Marathon Patent Group, Inc. Announces Second Quarter 2015 Financial Results

ID: 413879

(firmenpresse) - LOS ANGELES, CA -- (Marketwired) -- 08/14/15 -- Marathon Patent Group, Inc. (NASDAQ: MARA) ("Marathon"), a patent licensing company, announced today financial results for the second quarter ended June 30, 2015.



Marathon generated revenues of $1.4 million and $5.5 million during the three and six months ended June 30, 2015, as compared to $3.8 million and $6.6 million during the three and six months ended June 30, 2014. For the three and six months ended June 30, 2015, this represented a decrease of $2.5 million or 64% and $1.1 million or 17%, respectively. Revenue for the three and six months ended June 30, 2015 was derived from the issuance of one-time patent licenses, recurring royalties and Opus (Marathon's patent analytics system) subscription fees.
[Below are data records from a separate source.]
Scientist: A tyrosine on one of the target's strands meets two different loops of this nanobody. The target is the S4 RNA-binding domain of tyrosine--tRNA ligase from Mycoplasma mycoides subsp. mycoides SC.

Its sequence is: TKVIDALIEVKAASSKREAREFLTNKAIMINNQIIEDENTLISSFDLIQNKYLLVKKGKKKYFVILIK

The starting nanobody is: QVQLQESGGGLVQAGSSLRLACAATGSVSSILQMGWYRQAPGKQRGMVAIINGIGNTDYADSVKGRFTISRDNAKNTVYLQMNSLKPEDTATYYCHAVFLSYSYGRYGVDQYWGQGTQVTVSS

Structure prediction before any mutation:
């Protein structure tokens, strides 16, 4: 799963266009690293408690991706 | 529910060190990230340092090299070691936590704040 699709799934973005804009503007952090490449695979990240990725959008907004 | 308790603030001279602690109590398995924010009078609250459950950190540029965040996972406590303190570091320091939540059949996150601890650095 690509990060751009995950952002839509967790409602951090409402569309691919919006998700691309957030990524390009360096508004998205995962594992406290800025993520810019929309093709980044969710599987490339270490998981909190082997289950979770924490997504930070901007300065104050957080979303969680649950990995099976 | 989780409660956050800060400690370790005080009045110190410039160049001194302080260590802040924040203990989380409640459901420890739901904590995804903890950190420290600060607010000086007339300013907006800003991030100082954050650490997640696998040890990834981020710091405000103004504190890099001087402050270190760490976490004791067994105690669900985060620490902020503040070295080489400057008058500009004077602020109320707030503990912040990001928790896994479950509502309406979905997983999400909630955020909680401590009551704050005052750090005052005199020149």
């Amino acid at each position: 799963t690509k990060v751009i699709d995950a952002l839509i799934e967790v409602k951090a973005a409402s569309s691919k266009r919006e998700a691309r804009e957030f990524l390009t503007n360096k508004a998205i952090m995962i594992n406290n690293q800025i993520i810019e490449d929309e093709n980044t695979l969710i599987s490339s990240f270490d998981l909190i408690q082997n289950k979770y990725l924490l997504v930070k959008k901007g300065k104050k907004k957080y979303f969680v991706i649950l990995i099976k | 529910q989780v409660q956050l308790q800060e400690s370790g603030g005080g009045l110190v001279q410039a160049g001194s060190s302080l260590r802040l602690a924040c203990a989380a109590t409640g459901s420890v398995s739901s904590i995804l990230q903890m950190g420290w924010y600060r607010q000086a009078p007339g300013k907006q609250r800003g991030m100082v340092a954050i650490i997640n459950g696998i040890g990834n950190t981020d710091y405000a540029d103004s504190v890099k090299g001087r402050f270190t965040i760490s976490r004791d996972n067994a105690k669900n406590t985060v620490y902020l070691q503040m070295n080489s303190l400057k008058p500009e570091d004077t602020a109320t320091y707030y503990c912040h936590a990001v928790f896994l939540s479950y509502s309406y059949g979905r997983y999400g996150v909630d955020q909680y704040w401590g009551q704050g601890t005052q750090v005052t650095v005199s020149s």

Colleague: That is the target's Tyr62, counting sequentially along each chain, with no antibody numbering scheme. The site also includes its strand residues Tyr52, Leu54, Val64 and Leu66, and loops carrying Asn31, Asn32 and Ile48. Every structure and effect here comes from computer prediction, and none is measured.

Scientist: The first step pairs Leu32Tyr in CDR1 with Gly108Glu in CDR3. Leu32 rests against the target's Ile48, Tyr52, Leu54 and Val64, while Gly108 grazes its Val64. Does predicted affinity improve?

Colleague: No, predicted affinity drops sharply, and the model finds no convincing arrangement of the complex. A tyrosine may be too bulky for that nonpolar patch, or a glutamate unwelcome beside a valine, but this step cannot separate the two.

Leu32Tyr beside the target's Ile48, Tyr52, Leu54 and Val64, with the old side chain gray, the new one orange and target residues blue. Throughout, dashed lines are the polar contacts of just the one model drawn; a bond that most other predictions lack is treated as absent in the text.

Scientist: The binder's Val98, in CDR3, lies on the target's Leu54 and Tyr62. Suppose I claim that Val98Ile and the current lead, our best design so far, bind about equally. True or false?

For the three and six months ended June 30, 2014, revenue was derived solely from the issuance of one-time patent licenses.
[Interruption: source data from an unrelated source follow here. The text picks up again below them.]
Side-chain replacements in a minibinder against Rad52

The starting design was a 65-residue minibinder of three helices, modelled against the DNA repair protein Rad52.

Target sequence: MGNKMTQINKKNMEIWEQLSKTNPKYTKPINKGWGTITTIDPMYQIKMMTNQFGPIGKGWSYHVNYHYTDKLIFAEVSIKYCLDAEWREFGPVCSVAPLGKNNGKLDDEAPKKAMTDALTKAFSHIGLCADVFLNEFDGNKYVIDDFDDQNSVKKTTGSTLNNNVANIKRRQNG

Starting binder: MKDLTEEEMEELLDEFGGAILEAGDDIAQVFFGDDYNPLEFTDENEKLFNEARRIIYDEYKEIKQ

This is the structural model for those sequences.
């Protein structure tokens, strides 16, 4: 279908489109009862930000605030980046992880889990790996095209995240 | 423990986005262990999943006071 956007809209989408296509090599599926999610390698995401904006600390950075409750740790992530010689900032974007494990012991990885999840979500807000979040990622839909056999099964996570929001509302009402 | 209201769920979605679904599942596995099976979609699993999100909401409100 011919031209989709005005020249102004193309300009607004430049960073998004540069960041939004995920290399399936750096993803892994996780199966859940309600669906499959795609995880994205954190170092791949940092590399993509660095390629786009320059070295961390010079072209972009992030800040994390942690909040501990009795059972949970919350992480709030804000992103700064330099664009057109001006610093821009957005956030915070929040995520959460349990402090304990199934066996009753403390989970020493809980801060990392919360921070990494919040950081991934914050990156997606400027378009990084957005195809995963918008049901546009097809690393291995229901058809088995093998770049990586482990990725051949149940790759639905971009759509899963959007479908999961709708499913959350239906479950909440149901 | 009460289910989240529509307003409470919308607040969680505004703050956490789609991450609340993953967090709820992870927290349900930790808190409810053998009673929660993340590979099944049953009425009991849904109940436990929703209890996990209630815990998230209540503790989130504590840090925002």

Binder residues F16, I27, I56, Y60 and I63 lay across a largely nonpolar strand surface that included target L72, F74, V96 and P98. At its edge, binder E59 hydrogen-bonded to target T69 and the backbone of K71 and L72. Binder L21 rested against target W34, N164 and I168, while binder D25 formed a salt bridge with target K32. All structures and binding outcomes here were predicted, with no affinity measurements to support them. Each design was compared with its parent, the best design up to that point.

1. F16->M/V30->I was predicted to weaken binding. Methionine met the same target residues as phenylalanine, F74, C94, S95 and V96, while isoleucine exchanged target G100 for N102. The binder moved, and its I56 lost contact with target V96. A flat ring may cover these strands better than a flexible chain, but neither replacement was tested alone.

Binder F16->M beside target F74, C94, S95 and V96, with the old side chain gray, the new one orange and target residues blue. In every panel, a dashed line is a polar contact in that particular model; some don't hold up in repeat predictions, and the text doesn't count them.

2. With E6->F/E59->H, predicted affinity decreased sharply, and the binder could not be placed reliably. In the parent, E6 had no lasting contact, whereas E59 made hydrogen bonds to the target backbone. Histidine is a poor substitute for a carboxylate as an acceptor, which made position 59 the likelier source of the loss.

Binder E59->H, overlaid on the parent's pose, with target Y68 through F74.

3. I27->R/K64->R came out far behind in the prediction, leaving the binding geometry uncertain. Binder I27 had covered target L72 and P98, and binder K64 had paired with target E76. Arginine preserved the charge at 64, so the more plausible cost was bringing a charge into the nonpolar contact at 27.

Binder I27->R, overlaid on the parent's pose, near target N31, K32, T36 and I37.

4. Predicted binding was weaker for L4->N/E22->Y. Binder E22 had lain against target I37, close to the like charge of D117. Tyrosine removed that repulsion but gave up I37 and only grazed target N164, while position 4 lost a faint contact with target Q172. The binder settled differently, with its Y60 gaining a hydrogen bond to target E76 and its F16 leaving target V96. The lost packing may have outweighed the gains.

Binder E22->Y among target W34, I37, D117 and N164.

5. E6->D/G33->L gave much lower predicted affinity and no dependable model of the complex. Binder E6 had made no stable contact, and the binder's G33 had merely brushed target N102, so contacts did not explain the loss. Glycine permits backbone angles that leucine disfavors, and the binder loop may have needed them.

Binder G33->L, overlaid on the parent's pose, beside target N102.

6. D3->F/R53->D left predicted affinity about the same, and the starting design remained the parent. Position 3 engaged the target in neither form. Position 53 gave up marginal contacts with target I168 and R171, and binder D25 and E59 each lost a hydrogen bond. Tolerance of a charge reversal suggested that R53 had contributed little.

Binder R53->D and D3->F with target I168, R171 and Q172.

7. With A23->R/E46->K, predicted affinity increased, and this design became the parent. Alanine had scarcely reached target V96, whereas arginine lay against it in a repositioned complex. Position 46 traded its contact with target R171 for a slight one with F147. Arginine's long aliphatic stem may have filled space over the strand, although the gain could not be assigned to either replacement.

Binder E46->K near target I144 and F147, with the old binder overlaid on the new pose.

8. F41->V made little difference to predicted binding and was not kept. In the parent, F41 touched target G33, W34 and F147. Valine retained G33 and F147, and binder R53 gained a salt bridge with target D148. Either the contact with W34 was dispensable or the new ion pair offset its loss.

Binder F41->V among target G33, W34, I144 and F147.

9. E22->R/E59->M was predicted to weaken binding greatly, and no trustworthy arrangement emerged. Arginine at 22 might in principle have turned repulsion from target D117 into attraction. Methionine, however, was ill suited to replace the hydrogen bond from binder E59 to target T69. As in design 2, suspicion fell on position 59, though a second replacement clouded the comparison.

Revenues from licensing a number of Marathon's patent portfolios accounted for approximately 79% and 91% of revenues for the three and six months ended June 30, 2015 and 100% and 100% for the three and six months ended June 30, 2014, respectively.

Direct cost of revenues during the three and six months ended June 30, 2015 amounted to $3.9 million and $8.2 million, respectively, and for the three and six months ended June 30, 2014, the direct cost of revenues amounted to $1.8 million and $2.9 million, respectively. For the three and six months ended June 30, 2015, this represented an increase of $2.1 million or 120% and $5.3 million or 186%. Direct cost of revenues for the quarter include contingent and non-contingent payments to patent enforcement counsel, costs associated with technical and damage experts, and other miscellaneous costs associated with enforcing our patent rights and entering into settlement and licensing agreements. Higher costs during the three and six months ended June 30, 2015 relative to the same period in 2014 are related to multiple trials in the United States and Germany during this period, preparation for upcoming trials and the close of discovery in other cases slated for trial later this year and in early 2016.





Total other operating expenses (not including direct cost of revenues) for the three and six months ended June 30, 2015, including amortization of patents, compensation and related taxes, consulting and professional fees and other general and administrative fees, were $6.1 million and $12.1 million, per the table below:





Operating expenses for the three and six months ended June 30, 2015 includes non-cash operating expenses totaling $4.5 million and $8.6 million, respectively, per the table below:





For the three and six months ended June 30, 2015, Marathon reported a GAAP net loss of ($4.5) million and ($9.3) million or ($0.32) and ($0.67) per basic share, respectively, compared to a GAAP net loss of ($1.6) million and ($1.9) million or a loss of ($0.14) and ($0.17), respectively, per basic share for the same periods in 2014.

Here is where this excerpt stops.